The Vox Ultrasonic or V268 was a mid- to late-1960s hollow body thinline electric guitar. The guitar's body resembled Gibson thinline models such as the ES-335, but otherwise was quite different. The Ultrasonic had no central maple block or set neck, making it more similar in construction to Fender's thinline guitar, the Coronado.

The Ultrasonic, like all late-1960s Vox models, was manufactured by the Eko company in Italy.

Vox were well regarded as effects box manufacturers and fitted numerous effects into their guitars as well.

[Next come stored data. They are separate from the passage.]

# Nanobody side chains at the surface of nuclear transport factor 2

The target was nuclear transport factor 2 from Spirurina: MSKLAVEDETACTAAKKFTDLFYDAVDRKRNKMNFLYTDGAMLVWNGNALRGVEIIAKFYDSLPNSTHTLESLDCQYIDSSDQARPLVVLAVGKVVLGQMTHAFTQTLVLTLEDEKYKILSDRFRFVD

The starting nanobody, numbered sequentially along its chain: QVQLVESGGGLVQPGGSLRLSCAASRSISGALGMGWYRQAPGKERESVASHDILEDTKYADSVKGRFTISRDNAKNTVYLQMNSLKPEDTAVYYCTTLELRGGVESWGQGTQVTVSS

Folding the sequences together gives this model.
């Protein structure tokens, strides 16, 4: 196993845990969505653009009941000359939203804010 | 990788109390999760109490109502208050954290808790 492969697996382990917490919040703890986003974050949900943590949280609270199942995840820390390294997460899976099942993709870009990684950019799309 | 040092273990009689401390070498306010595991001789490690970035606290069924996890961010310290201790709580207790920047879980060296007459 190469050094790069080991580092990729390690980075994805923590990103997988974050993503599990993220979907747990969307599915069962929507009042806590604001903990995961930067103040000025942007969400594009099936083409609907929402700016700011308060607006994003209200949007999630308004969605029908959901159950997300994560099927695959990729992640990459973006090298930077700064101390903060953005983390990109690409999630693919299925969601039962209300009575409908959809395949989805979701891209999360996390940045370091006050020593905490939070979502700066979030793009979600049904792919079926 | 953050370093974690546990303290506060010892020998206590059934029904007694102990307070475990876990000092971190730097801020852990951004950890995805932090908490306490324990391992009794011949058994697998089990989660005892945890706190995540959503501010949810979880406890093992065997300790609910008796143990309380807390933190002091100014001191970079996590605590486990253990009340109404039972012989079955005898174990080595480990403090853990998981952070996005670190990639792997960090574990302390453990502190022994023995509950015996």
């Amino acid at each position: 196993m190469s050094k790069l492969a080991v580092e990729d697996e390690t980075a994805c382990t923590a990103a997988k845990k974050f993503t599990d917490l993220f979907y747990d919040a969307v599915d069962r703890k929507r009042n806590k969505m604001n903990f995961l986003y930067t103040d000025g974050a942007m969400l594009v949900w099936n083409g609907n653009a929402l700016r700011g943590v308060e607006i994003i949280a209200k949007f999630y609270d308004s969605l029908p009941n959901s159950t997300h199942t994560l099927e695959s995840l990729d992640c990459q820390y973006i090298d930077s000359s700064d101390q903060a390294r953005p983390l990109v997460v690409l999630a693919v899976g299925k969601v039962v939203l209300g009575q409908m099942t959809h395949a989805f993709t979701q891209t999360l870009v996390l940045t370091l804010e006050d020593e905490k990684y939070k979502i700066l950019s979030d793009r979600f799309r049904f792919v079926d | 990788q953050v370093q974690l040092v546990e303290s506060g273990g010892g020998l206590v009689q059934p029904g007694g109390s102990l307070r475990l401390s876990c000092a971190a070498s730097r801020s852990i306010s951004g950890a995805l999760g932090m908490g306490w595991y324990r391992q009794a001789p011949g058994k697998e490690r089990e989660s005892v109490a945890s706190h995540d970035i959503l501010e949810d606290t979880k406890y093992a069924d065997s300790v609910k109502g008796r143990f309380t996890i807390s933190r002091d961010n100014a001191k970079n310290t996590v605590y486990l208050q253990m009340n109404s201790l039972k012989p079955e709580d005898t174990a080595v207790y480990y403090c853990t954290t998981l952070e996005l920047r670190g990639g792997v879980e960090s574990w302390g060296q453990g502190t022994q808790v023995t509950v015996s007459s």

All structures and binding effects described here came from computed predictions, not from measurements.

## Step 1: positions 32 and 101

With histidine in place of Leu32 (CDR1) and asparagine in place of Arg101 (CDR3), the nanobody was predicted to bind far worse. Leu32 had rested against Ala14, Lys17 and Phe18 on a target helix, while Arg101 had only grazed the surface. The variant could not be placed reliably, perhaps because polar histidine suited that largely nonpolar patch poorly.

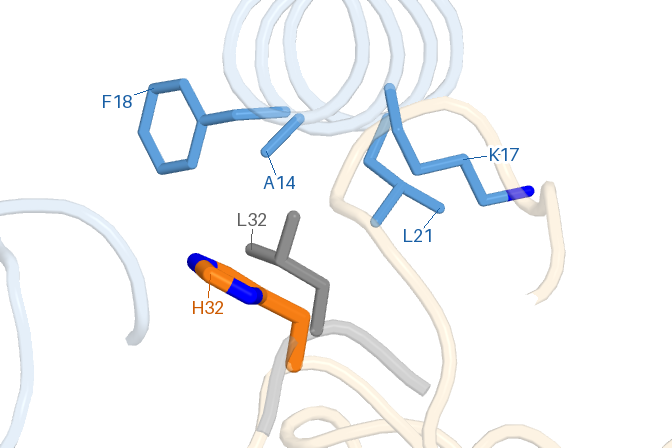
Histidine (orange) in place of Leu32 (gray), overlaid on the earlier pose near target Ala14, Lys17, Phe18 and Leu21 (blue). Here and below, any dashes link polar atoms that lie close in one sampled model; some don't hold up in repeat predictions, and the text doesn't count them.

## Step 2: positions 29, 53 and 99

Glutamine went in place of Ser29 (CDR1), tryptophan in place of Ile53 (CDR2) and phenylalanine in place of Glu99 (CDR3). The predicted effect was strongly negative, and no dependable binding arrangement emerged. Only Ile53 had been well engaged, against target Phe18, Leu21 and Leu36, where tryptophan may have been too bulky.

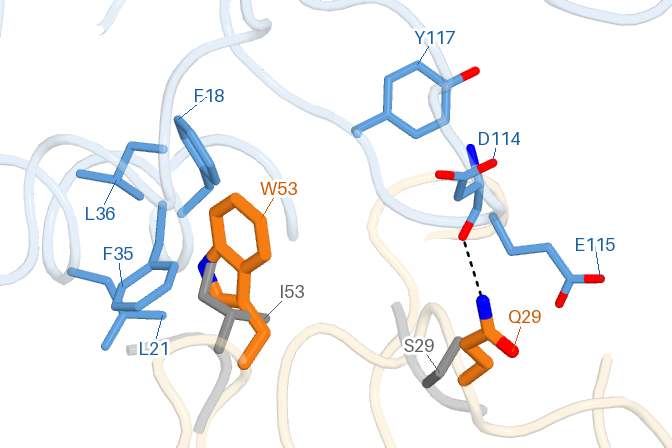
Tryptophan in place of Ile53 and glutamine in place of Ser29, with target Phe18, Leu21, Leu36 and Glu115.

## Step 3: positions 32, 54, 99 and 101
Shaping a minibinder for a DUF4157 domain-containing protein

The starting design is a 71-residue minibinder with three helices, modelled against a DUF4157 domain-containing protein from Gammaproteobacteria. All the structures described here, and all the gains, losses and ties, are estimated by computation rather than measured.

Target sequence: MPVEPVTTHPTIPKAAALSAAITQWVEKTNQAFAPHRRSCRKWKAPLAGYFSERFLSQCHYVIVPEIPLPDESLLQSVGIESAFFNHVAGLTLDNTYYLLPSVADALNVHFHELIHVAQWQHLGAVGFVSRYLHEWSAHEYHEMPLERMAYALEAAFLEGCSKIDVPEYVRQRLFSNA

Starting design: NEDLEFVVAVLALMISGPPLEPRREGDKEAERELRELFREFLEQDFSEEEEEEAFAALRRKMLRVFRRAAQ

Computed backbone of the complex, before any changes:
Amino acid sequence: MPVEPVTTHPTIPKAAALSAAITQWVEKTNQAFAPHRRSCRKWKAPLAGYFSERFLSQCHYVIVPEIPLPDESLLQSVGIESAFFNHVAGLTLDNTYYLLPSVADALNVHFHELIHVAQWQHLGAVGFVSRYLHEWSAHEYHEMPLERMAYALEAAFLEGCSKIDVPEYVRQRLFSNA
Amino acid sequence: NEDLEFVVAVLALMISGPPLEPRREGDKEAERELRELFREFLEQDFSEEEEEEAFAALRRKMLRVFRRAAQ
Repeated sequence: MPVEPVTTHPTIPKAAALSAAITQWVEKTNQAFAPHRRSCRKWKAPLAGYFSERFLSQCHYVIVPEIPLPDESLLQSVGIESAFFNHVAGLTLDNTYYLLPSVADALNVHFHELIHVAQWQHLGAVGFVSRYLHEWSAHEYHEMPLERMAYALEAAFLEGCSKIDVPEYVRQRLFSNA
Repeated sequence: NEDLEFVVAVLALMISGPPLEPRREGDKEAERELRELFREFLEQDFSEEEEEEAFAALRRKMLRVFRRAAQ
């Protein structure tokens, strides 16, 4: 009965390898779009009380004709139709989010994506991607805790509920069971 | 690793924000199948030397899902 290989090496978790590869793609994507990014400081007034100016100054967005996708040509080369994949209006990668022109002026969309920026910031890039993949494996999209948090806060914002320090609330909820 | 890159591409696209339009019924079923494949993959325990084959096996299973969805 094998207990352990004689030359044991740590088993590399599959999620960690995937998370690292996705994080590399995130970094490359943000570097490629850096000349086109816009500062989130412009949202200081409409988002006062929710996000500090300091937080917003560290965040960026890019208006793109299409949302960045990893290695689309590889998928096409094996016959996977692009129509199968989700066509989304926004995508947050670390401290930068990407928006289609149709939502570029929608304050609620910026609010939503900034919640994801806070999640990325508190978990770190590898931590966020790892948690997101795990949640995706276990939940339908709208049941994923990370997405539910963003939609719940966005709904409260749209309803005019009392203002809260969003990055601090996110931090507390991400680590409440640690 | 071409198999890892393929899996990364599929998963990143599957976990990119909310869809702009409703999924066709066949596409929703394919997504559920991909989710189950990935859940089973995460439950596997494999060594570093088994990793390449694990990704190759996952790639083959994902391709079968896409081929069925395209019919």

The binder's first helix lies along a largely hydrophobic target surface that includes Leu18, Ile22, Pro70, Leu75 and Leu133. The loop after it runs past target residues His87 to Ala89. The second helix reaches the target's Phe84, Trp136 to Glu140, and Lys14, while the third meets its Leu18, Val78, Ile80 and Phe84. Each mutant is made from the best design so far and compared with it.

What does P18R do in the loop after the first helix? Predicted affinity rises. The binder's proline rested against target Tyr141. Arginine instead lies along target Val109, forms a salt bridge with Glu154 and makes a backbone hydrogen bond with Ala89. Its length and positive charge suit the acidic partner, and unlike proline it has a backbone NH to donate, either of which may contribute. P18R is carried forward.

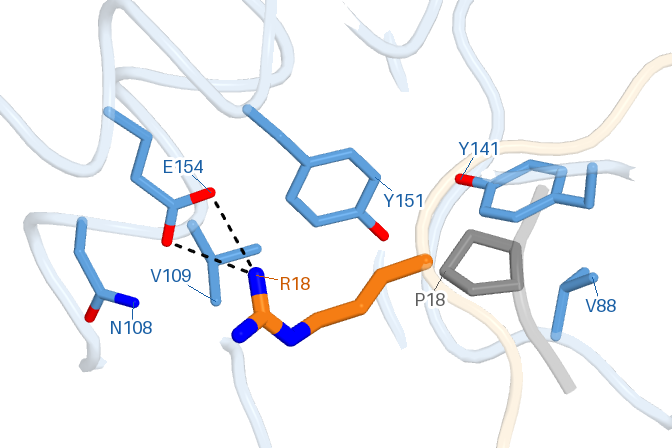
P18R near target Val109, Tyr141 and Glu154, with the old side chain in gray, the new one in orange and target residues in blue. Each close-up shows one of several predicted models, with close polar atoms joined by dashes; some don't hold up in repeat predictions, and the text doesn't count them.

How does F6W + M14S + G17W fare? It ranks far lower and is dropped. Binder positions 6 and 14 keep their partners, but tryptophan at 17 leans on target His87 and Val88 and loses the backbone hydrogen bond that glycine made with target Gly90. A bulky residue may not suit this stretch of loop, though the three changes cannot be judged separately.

The Ultrasonic was their high-end guitar and therefore had all available effects built in: distortion, treble/bass booster, repeater, palm-operated wah-wah, and E-tuner.

==Notable Vox Ultrasonic players==
- Catfish Collins of The J.B.'s and Funkadelic played the Vox Ultrasonic.
- Anton Newcombe of The Brian Jonestown Massacre is a notable user of the Vox Ultrasonic.
- Jimmy "Chank" Nolen, who played with James Brown also used an Ultrasonic, and a red Ultrasonic owned by Jimmy is currently in the Hard Rock Café in Myrtle Beach, SC.
- Dan Hayami of Japanese funk band called Osaka Monaurail plays the Vox Ultrasonic.